9. The network access node selection method based on mobile AI computing power according to claim 8, characterized in that, The process of obtaining multi-dimensional test metrics based on the speed measurement results of each candidate node, simultaneously obtaining the node static attributes of each candidate node, and fusing the multi-dimensional test metrics and node static attributes to construct a multi-dimensional feature vector includes: Extract a set of dynamic test metrics reflecting real-time network quality from the speed test results of each candidate node; Query and obtain the inherent static attributes of each candidate node from the local node information database or the remote configuration server; Data cleaning, outlier handling, and data standardization are performed on dynamic test metrics and node static attributes, respectively. The standardized dynamic test metrics and node static attributes are concatenated and combined in a predetermined order to generate a unified, fixed-dimensional multidimensional feature vector.

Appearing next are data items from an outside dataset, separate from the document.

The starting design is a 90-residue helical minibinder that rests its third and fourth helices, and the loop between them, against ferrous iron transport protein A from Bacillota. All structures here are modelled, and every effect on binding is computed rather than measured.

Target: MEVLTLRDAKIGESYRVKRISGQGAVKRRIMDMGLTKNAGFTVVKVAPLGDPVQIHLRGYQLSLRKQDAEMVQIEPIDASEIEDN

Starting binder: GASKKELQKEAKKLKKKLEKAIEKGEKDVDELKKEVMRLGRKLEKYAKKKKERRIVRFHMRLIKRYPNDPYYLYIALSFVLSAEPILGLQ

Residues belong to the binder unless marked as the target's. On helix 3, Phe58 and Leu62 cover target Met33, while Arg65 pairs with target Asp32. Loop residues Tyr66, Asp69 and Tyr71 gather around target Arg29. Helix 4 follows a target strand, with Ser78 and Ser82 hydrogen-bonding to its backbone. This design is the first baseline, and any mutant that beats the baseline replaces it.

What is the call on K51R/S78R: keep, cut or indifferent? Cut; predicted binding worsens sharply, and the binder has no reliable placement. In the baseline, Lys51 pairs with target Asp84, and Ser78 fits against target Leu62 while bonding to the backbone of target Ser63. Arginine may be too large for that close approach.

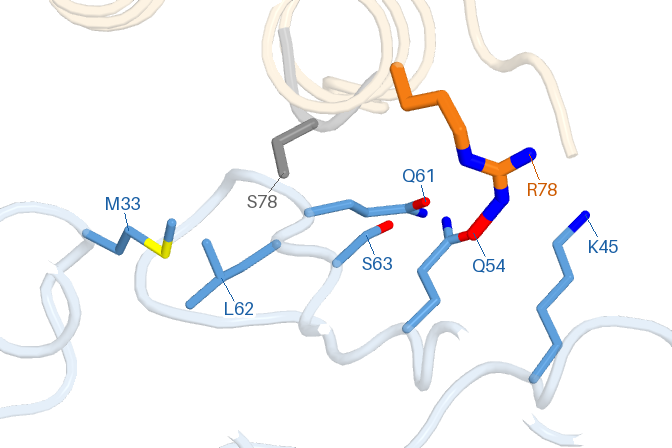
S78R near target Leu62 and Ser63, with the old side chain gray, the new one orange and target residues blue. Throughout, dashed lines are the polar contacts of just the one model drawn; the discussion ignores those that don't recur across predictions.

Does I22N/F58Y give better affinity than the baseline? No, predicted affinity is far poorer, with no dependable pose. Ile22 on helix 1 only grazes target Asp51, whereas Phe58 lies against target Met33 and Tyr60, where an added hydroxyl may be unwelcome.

10. A network access node selection system based on mobile AI computing power, characterized in that, The system includes: The acquisition module is used to obtain configuration information through the network interface of the mobile phone, and at the same time obtain the hardware information of the mobile phone. Based on the configuration information, it obtains the node list and computing mode preference, and based on the hardware information, it obtains the chipset information and driver version of the mobile phone. The first selection module is used to select an algorithm mode according to the calculation mode preference when the triggering condition is met, determine the node load information of each node in the node list under the algorithm mode, and select multiple candidate nodes based on the node load information. The speed test module is used to generate an appropriate speed test request packet based on the chipset information and driver version, and to use the speed test request packet to test the speed of each candidate node and obtain the speed test results. The loading module is used to determine the algorithm resources required to perform the operation based on the algorithm pattern, check the resource usage status of the mobile device based on the algorithm resources, and load the corresponding AI model based on the resource usage status. The second selection module is used to input the speed measurement results of each candidate node into the AI ​​model to calculate the probability value of node selection, and select the optimal access node based on the probability value.